This morning, I listened to a report on Marketplace about U.S. Federal Reserve Chairman Ben Bernanke's encouraging words. Simple words, really, in a sea change from the normal diatribes he offers. He said, and I'm paraphrasing a little, 'Check out the stock market. It's doing well so the financial recovery of the U.S. is obviously on track.'
I'm no economic wizard, but something in my reptilian brain broadcast an emergency alert as I listened. Hmm, how was the market at the beginning of the mess? The stock market didn't crash until September 2008. But the start of the current recession is usually pegged to 2007 and the market continued to do its little dance higher and higher until late 2008. Hmm. I don't know enough to say whether this means anything but I just don't think the stock market is any indicator of the country's financial stability. For that, I think you have to look at debt, whether the debt of the country, the debt of its states or the debt of its population. Oh, and unemployment figures. And housing. And the price of food and gas.
Blah blah blah, I'm going to prove my eventual point with my own diarrhea mouth.

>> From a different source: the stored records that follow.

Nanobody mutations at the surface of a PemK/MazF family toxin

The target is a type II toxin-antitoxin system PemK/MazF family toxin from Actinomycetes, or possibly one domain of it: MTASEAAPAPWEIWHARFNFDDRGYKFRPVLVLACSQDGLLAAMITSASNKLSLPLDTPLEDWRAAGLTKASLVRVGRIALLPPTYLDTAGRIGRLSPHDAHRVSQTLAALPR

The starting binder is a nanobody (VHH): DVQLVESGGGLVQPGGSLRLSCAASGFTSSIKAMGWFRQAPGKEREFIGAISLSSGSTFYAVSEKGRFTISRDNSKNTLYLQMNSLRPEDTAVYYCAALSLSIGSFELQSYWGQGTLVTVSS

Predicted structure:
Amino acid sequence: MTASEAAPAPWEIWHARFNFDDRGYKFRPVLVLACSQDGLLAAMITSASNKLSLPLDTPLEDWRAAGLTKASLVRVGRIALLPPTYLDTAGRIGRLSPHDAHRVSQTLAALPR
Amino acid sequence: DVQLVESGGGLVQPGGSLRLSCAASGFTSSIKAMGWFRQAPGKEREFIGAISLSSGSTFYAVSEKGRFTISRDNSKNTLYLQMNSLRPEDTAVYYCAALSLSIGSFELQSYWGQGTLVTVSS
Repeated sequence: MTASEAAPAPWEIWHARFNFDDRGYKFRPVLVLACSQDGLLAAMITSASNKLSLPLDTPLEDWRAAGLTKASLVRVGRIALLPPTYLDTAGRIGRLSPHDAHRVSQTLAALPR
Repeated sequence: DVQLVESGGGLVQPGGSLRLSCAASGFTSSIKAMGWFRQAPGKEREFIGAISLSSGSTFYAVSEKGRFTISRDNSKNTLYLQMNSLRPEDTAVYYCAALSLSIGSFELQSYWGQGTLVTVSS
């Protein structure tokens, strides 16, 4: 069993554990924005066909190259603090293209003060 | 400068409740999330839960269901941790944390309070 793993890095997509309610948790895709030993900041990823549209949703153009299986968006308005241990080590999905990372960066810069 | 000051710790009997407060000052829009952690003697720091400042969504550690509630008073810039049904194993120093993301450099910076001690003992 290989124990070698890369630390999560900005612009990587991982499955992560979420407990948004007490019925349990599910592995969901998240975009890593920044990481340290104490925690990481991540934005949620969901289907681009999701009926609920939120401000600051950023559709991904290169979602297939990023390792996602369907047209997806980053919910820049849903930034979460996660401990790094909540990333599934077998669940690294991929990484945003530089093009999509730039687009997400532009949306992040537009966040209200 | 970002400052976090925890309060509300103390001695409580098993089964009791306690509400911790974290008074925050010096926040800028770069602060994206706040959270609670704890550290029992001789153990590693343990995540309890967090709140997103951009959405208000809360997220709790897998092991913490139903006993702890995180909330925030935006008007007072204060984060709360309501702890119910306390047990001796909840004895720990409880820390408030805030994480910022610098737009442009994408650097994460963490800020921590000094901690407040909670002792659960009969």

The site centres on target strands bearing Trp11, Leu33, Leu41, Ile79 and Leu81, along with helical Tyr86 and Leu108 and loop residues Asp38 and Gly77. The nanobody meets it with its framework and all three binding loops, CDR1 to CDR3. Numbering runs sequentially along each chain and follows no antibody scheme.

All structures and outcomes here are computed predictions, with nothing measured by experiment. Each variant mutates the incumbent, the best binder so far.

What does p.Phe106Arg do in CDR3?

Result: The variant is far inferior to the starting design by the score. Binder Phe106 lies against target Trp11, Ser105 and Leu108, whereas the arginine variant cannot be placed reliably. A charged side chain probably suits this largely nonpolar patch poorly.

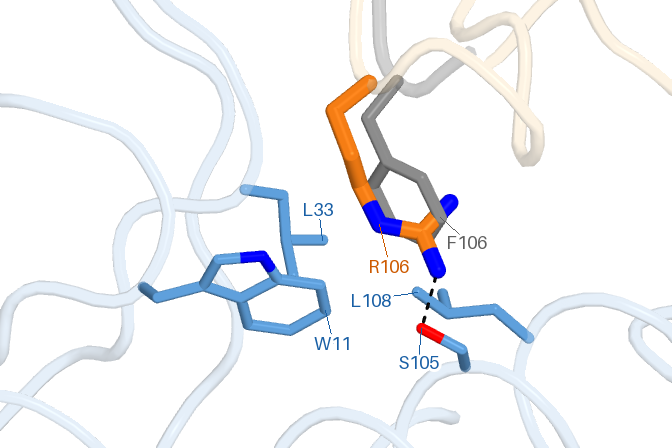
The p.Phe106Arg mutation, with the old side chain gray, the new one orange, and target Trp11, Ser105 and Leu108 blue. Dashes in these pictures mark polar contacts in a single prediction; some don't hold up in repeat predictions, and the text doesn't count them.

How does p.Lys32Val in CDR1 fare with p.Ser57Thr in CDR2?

Believe it or not, I'm not interested in talking money. (Real quick though, I have to holler out that I think Congress's commitment to reduce federal spending by 30 or 50 or 100 billion is a heap of bullcrap in exchange for the pretty diamond they tossed in the bin when the Republicans demanded and the Democrats helped deliver tax cuts amounting to $400 billion per year in late 2010.) What I am interested in right now is the abundance of words that circulate around and around that are the wrong words delivered strategically to become right. It's more than revisionism because that usually takes some time for people to forget. And it isn't simply marketing because that's somehow more benign. I think it's propaganda.

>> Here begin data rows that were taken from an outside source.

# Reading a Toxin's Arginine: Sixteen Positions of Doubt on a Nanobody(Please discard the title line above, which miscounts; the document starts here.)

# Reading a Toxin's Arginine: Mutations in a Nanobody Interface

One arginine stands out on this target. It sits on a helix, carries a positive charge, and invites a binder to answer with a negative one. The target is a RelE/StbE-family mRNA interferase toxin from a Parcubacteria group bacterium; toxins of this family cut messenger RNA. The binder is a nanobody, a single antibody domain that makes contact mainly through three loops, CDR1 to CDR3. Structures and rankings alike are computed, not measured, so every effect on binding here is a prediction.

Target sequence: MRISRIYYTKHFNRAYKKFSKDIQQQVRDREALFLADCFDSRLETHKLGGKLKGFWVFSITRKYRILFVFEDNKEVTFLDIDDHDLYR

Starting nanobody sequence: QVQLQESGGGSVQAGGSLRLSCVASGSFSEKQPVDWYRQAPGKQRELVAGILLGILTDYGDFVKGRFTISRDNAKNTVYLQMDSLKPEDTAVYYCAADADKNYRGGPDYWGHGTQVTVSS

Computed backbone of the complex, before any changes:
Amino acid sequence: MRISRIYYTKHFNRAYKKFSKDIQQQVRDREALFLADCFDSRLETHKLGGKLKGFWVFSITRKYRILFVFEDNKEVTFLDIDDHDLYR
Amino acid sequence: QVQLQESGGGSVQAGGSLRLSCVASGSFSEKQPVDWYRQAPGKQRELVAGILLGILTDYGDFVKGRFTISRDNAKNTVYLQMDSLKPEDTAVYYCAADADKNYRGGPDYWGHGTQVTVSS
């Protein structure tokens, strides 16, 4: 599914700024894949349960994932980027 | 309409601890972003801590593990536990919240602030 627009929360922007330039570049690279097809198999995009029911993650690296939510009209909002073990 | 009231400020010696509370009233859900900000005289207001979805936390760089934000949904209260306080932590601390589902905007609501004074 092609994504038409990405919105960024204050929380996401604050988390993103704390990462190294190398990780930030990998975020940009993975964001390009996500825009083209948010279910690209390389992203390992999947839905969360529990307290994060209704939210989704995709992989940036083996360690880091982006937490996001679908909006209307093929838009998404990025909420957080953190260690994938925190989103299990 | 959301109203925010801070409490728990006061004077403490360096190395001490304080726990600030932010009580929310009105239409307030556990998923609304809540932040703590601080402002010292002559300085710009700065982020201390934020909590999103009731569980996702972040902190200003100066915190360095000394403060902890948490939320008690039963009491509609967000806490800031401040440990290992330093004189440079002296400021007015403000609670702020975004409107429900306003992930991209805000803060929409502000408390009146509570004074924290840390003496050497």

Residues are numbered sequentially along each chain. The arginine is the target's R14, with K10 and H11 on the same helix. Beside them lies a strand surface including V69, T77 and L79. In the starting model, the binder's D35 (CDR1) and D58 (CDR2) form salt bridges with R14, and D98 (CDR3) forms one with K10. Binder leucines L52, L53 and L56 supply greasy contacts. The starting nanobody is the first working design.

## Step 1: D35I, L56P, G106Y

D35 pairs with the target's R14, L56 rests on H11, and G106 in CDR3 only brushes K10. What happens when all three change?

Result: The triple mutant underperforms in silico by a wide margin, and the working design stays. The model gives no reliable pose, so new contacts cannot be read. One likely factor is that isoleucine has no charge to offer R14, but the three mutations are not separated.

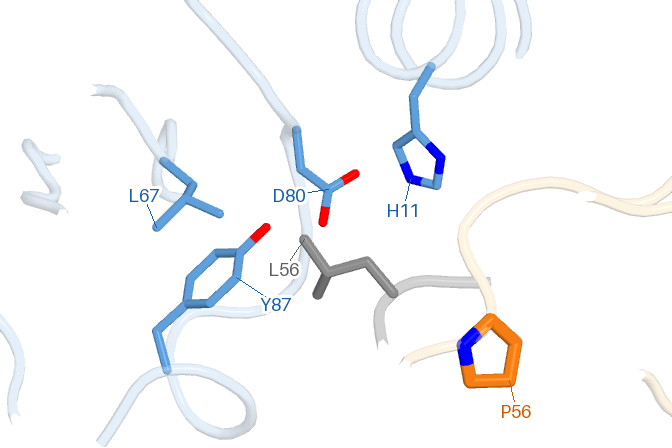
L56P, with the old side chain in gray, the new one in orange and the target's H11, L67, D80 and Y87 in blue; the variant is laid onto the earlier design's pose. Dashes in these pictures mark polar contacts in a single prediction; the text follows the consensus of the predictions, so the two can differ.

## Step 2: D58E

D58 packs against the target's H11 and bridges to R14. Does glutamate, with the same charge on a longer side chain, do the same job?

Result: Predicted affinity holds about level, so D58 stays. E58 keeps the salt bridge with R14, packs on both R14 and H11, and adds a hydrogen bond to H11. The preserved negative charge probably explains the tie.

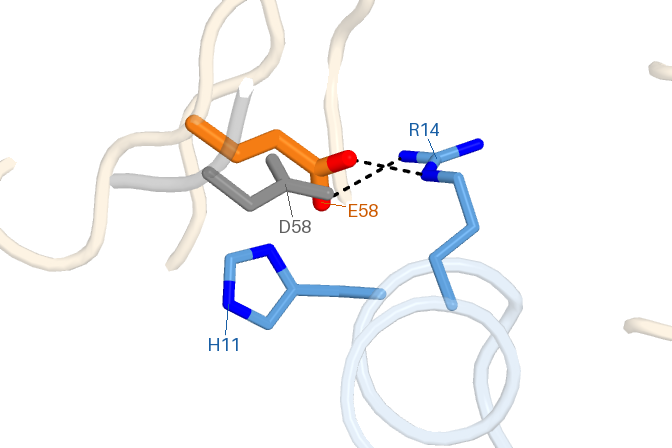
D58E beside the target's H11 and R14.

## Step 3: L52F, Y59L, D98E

Over the last week, I've wondered why a couple female figureheads, one a politician and the other a former, manage to secure so much press when so many of the words they utter are factually incorrect. Then I was curious how an actually knowledgeable female politician could comfortably issue such a trite response to the violence in Egypt. Finally, it was Bernanke's words, and the consequential mosh pit in my amygdala, that got me to writing this morning.

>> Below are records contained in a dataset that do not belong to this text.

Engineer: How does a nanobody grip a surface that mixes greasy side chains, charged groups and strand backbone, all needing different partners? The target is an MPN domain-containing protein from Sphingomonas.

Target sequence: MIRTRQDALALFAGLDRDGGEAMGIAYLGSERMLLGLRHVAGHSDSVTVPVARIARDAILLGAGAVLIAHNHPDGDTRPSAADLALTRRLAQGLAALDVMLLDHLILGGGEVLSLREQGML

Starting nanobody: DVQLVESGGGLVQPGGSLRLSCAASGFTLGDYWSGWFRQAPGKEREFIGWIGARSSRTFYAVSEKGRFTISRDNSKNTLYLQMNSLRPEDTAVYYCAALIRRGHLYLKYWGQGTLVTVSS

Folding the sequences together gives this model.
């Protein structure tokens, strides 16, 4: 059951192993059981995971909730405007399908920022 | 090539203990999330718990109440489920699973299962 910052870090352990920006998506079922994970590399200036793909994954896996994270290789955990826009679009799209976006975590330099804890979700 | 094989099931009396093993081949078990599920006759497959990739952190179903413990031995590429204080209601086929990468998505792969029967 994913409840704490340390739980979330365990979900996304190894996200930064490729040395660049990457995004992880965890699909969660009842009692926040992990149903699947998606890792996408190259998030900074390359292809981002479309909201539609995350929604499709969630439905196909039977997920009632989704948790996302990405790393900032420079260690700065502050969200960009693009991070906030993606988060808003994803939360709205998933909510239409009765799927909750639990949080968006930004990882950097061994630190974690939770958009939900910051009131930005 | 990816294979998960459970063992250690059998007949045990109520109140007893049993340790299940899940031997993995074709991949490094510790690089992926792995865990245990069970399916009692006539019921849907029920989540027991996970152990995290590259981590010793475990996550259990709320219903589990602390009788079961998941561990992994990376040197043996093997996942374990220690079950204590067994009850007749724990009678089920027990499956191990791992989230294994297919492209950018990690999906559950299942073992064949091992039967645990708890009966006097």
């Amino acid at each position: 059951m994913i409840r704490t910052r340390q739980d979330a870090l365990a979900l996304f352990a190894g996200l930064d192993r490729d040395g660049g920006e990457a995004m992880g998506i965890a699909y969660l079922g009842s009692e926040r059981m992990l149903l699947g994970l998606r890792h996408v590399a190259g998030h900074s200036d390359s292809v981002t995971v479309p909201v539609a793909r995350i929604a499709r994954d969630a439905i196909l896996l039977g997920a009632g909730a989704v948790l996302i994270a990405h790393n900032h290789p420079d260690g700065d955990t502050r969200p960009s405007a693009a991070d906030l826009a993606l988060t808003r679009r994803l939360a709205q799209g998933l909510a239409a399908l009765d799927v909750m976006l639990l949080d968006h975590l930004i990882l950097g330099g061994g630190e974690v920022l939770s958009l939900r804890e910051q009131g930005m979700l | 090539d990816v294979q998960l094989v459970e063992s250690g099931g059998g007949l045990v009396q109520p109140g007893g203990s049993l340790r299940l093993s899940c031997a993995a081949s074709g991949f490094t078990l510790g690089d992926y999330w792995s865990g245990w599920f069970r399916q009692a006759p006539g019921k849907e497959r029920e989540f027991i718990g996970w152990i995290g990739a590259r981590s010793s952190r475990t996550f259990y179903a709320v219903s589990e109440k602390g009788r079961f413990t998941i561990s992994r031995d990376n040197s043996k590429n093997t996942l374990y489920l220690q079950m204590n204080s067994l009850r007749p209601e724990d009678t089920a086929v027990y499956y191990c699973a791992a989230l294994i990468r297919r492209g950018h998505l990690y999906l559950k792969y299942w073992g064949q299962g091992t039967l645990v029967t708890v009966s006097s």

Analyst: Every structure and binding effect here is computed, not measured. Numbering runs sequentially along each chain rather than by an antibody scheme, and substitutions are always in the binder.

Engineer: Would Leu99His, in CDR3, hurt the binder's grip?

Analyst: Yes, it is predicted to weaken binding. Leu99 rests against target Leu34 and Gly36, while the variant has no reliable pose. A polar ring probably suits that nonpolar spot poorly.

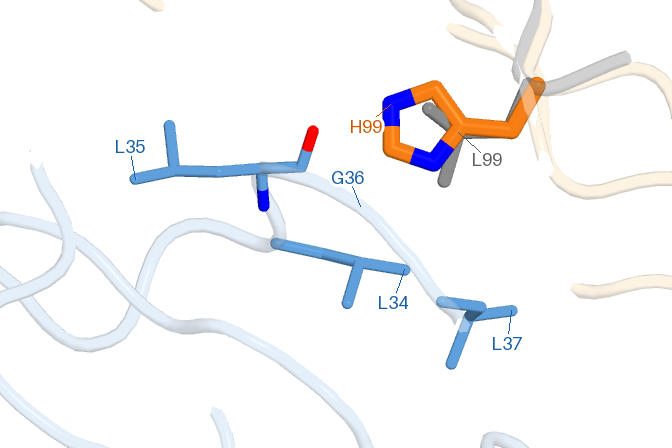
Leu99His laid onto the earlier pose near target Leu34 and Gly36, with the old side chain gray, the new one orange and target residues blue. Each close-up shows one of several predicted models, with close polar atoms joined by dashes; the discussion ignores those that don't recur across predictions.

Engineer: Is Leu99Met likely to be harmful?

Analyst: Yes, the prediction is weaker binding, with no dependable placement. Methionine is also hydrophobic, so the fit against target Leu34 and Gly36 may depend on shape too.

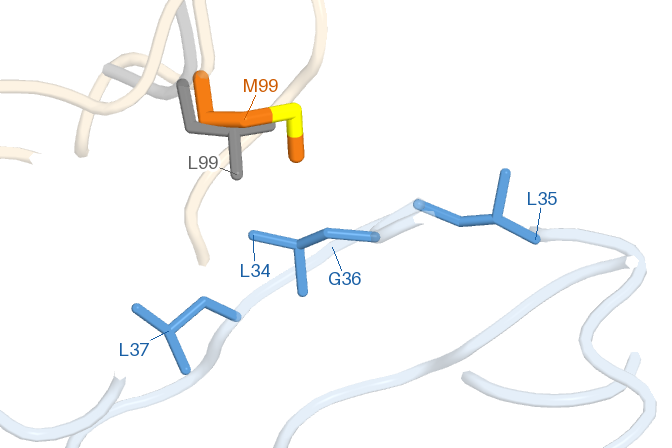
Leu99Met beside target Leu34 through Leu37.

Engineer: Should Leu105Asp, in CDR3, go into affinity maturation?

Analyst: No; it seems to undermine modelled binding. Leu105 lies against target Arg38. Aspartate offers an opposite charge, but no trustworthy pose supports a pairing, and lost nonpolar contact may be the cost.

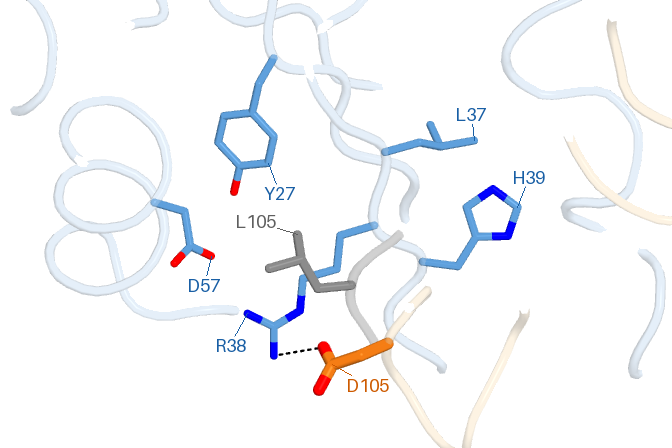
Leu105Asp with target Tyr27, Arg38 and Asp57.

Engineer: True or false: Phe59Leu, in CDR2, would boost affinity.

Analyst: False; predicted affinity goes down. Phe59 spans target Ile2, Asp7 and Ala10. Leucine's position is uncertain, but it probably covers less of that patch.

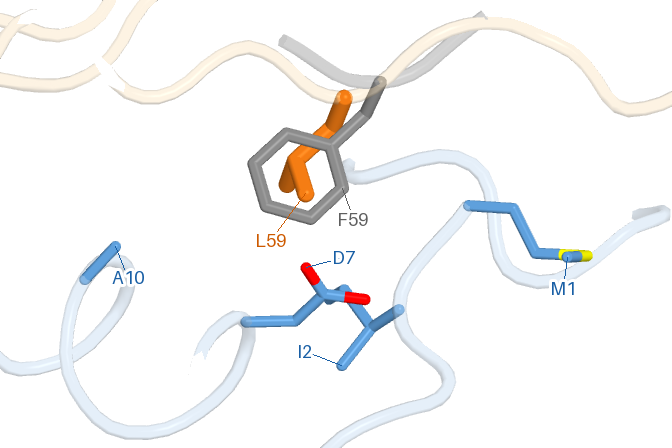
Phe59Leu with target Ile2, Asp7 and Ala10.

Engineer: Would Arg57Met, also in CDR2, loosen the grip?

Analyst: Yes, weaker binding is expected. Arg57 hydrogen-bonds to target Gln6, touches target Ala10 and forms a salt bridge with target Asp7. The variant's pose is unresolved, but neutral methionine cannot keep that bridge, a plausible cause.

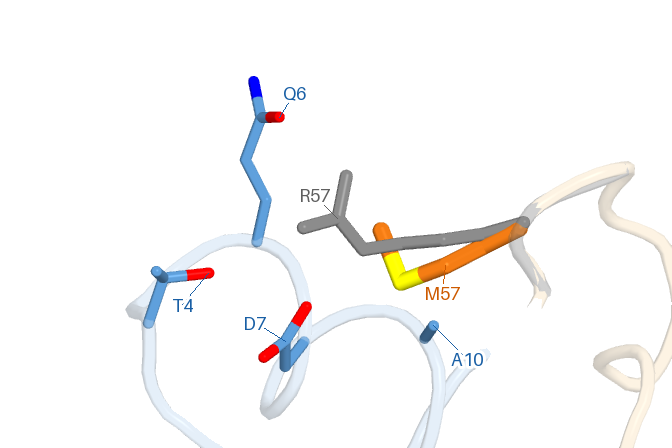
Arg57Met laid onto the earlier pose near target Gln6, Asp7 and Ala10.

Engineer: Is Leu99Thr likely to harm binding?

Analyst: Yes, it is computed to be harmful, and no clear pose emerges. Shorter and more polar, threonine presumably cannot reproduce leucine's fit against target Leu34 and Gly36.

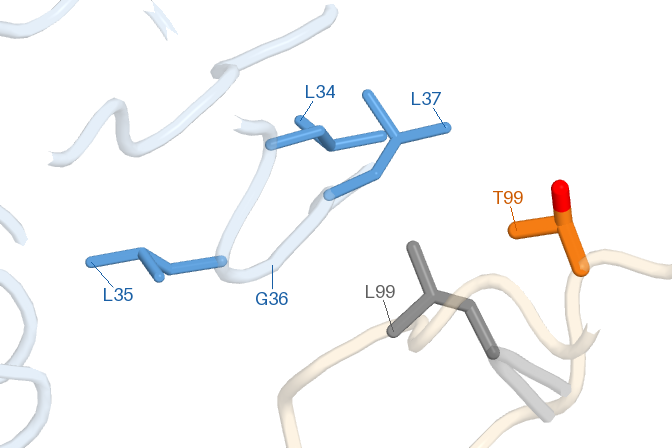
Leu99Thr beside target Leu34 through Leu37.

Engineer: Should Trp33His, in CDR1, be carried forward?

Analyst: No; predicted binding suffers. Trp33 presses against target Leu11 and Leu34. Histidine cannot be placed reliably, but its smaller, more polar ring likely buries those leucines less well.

Bachmann, a Congresswoman from Minnesota, has decided that her version of U.S. history has the country's founding fathers "working tirelessly" to end slavery. It doesn't seem to matter to her that this claim is patently false. Several of the founding fathers, including Jefferson, Madison, Franklin and Washington, owned slaves. Indeed, despite language in the Declaration of Independence that "all men are created equal," the Constitution states that slaves will count as only 3/5 of a person. This clause was added in a concession to less populated southern, slave-owning states who wanted to count their non-voting slaves in order to secure higher representation in Congress while minimizing the distribution of tax. Smarties, those southerners. Tragically inhumane, but strategic.
So, is Bachmann simply a pathetic flunkie of U.S. History or is she shamelessly seeking to wipe the dirty bits off the country's slate? And, in conveying a more perfect history, is she actually trying to cultivate perceptions among her Tea Party supporters, and others, that will keep them from demanding the little things-- social welfare, education, health care, infrastructure, peace. I'm feeling a bit like her aim is to convince Americans who don't know better that the government has no obligation to adhere to the social contract.
Without access to those niceties that make every generation better, smarter, happier than the last, nice but wholly incorrect, words about our past might make us feel good, make us feel like we've always been right and therefore no wrong can be done. And if we don't know better, we won't realize that our errors are actually ruining us. We don't need to be sold fake sunshine; we can get the real stuff for free. For now.
By the way, what's with these brunette bombshells capturing the unjustified respect of the Tea Partiers? Come on now. Real women speak the truth. They know we learn from our mistakes, and not from propaganda. But, that's a topic for another post.